04.24 國有經濟、國有資產及相關問題的認識與改革探討(下)

國有經濟、國有資產及相關問題的認識與改革探討(下)

四、中國改革中的突出問題

(一)對民企“原罪”的理解

民營企業在發展過程中間的毛病、問題是有目共睹的。現在民營經濟、民間資本已經有相當程度的成長可以說它們的規模實力也很雄厚、今非昔比了,但它在發展過程中顯露的不規範的特徵不可避免。比如“長三角”,最典型的就是溫州,大家知道想按照改革開放新時期外部環境提供的可能性創業發展,一開始絕大多數民企的選擇自然而然地是首先選擇戴一個“紅帽子”。實際上是個體、私營企業,但是一定要找一個國企的、或集體的掛靠單位。到後來一定時候看來看去真的是沒有多少政治風險了,它就不用戴這個“紅帽子”了。但是在這之後又有一個要提升規模的客觀需要,就開始搞股份合作。“非驢非馬”的股份制合作是什麼?實際上它內部合作的規則是紊亂的———“股份制”是一股一票,“合作制”是一人一票。企業決策到底是按什麼規則來?這兩個規則是不可能兼容的。但是股份合作概念模糊處理了這樣的決策權的問題。它使原來戴“紅帽子”的這些企業不戴“紅帽子”以後,在規避政治因素壓力的“外衣”下開始走向更大規模的資本金提升,來支持升級換代。股份合作制走到一定程度,外部環境更寬鬆了,對“政治風險”的顧慮基本消除了,便走向了規範的股份制企業。現在在“長三角”的溫州、台州等這些民營企業發展得好的地方,都走到了其實不少企業已並不是嚴格的“民營企業”階段,而是股份制企業了。這種股份制企業與我們的國有經濟改造以後形成的股份制企業,形態上有什麼區別?看不出有什麼實質區別,就是持股的結構可能會有所區別。國家也可能參股、公有制主體也可能在裡面參股,而這個結構還可能還是變動不居的。這樣一個過程會把原來不規範的特性淡化,越來越進入規範狀態。

在這個具體發展過程中間,初期的一二十年裡面,以民間主體為“勇敢分子”的、體制內力量後來也加入到裡面的走私、“軍倒”、“官倒”、假冒偽劣、偷稅漏稅、走後門、權錢交易,等等,是現實生活裡客觀發生的問題。
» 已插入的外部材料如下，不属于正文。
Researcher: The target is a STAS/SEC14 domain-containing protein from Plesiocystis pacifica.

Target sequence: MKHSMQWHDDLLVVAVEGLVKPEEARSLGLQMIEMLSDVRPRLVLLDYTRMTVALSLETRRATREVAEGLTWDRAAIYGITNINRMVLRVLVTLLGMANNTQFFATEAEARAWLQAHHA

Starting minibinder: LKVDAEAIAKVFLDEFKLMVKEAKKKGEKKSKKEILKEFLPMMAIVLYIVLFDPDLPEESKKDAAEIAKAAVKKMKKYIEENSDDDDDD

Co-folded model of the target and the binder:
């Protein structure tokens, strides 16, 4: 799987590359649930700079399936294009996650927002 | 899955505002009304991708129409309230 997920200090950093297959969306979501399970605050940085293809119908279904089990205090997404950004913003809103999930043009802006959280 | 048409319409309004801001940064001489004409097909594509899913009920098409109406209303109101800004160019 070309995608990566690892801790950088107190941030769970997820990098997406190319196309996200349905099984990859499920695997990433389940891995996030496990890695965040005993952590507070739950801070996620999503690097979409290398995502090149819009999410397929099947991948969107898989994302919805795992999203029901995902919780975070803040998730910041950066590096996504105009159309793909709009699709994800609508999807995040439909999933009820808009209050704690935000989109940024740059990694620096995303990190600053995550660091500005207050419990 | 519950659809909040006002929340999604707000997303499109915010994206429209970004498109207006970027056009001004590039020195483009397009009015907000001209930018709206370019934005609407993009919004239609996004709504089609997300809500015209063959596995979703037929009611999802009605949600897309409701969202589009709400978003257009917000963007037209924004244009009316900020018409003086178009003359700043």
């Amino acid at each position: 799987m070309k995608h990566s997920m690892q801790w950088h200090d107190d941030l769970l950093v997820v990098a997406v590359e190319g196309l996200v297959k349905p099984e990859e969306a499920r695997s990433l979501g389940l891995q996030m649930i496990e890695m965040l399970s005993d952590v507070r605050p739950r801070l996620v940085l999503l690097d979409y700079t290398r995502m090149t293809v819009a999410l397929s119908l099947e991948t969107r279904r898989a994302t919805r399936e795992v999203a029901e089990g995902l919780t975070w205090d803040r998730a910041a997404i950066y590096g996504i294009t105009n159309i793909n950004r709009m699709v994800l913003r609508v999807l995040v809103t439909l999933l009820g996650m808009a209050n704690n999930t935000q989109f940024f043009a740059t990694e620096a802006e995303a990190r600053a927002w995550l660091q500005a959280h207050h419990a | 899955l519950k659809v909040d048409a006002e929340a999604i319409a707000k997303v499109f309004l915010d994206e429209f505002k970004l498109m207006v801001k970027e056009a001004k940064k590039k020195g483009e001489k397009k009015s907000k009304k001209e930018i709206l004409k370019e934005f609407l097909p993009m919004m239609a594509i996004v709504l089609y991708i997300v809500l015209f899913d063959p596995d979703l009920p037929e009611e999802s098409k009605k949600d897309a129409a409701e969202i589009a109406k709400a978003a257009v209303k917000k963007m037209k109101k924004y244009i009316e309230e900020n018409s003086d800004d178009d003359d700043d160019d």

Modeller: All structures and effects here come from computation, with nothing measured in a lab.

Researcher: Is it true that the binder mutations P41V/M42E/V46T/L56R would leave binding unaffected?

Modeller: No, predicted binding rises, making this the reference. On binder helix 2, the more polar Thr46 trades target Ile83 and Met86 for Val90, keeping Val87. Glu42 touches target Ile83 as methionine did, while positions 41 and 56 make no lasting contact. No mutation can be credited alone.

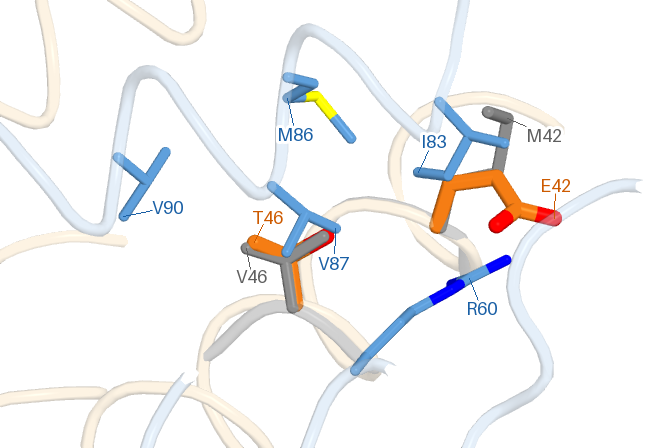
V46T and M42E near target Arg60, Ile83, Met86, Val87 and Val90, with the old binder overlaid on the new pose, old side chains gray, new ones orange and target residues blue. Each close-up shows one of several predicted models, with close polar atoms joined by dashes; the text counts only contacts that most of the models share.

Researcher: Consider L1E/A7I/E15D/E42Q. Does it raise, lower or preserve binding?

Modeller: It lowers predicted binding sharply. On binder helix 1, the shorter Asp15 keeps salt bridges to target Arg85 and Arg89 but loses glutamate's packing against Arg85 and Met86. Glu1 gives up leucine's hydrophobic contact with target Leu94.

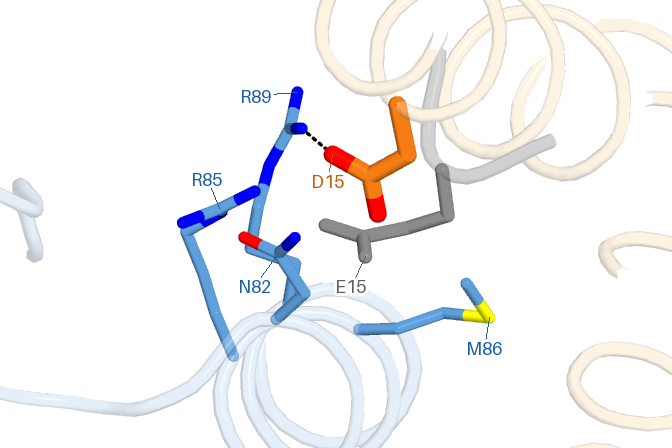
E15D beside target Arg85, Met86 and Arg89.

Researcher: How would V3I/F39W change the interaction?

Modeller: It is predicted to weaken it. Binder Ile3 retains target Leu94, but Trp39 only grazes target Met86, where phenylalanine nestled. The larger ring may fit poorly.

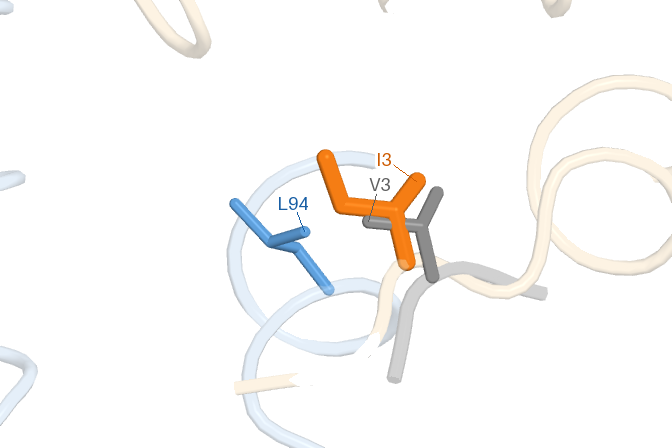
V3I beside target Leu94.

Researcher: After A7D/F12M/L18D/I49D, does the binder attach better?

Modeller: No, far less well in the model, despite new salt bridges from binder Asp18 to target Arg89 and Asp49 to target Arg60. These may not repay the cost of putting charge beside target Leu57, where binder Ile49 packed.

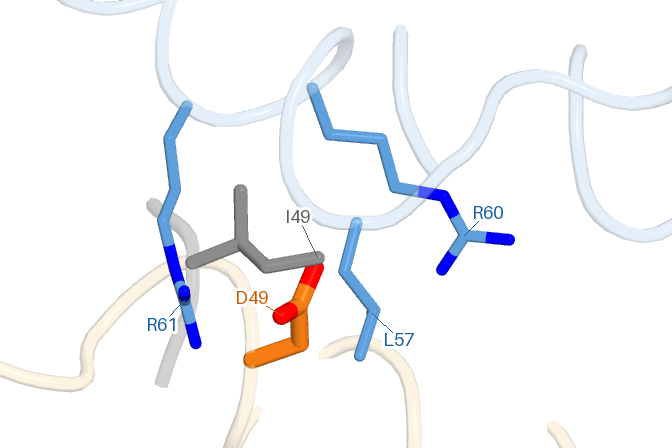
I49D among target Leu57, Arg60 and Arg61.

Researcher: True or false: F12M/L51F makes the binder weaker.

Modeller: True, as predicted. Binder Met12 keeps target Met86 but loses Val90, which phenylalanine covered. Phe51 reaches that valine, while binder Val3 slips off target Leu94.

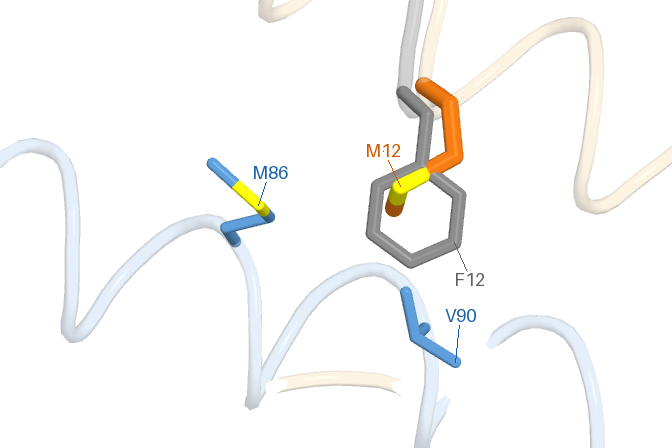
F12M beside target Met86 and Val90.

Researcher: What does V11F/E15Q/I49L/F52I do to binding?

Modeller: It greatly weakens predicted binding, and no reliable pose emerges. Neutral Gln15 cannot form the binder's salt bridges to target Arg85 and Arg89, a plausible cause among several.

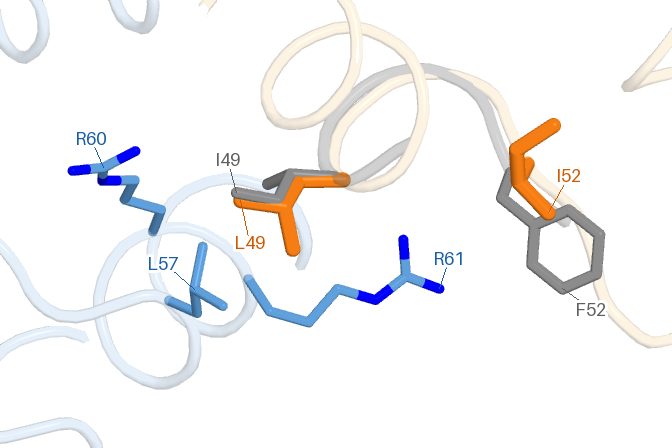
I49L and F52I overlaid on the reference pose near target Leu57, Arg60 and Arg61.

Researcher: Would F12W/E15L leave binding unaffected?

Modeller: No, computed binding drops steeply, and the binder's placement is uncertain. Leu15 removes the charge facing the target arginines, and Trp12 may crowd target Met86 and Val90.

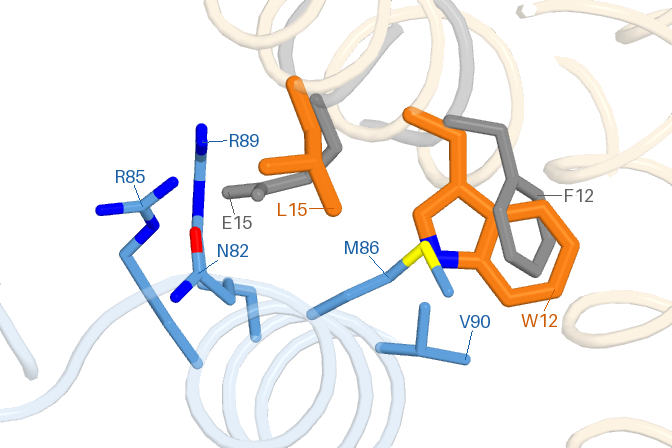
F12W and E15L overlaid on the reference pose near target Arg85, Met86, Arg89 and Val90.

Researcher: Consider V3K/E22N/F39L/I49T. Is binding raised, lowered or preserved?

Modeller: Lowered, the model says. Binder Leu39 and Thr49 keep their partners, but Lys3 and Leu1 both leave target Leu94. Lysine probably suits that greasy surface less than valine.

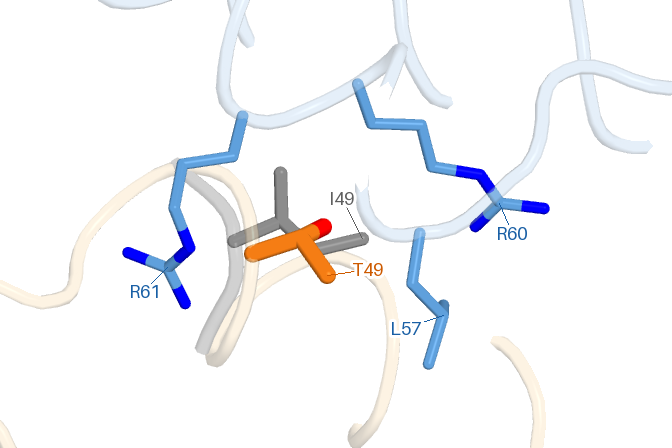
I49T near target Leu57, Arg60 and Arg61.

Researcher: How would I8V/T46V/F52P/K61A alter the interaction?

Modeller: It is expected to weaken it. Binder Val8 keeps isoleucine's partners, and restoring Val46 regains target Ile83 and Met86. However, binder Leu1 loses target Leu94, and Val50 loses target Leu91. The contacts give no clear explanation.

如果我們看到這些問題,就在這方面只一味強調管控,其實不是一個被實踐證實值得稱道的思路。值得稱道的思路,還是在發展中來逐步規範。像鄧小平那時候對“傻子瓜子”三次批示:不能動,動了以後老百姓會說我們共產黨的政策變了。不動,其實就是容忍這樣一些混沌的東西讓它繼續在那裡存在甚至有所發酵,但是我們應引導的企業和市場力量要在裡面成長起來,到後來就越來越規範了。這樣觀察,一些民營企業實際上存在著的“原罪”可認為是基本事實,毋庸諱言。但是總講它原來的那些不規範而否認現在的發展,這不是一個科學的態度,不是一個轉軌中實事求是的態度。溫州過去除紐扣批發市場外,還有低壓電器市場等,假冒偽劣曾經非常著名。但是經過這麼多年發展,早已成為一群具有影響的、較規範的廠商。假冒偽劣現在我們還是在繼續打擊和控制。發展中間存在的不規範是一個對於民營企業“原罪”來說應該正面認識、以發展眼光討論的問題。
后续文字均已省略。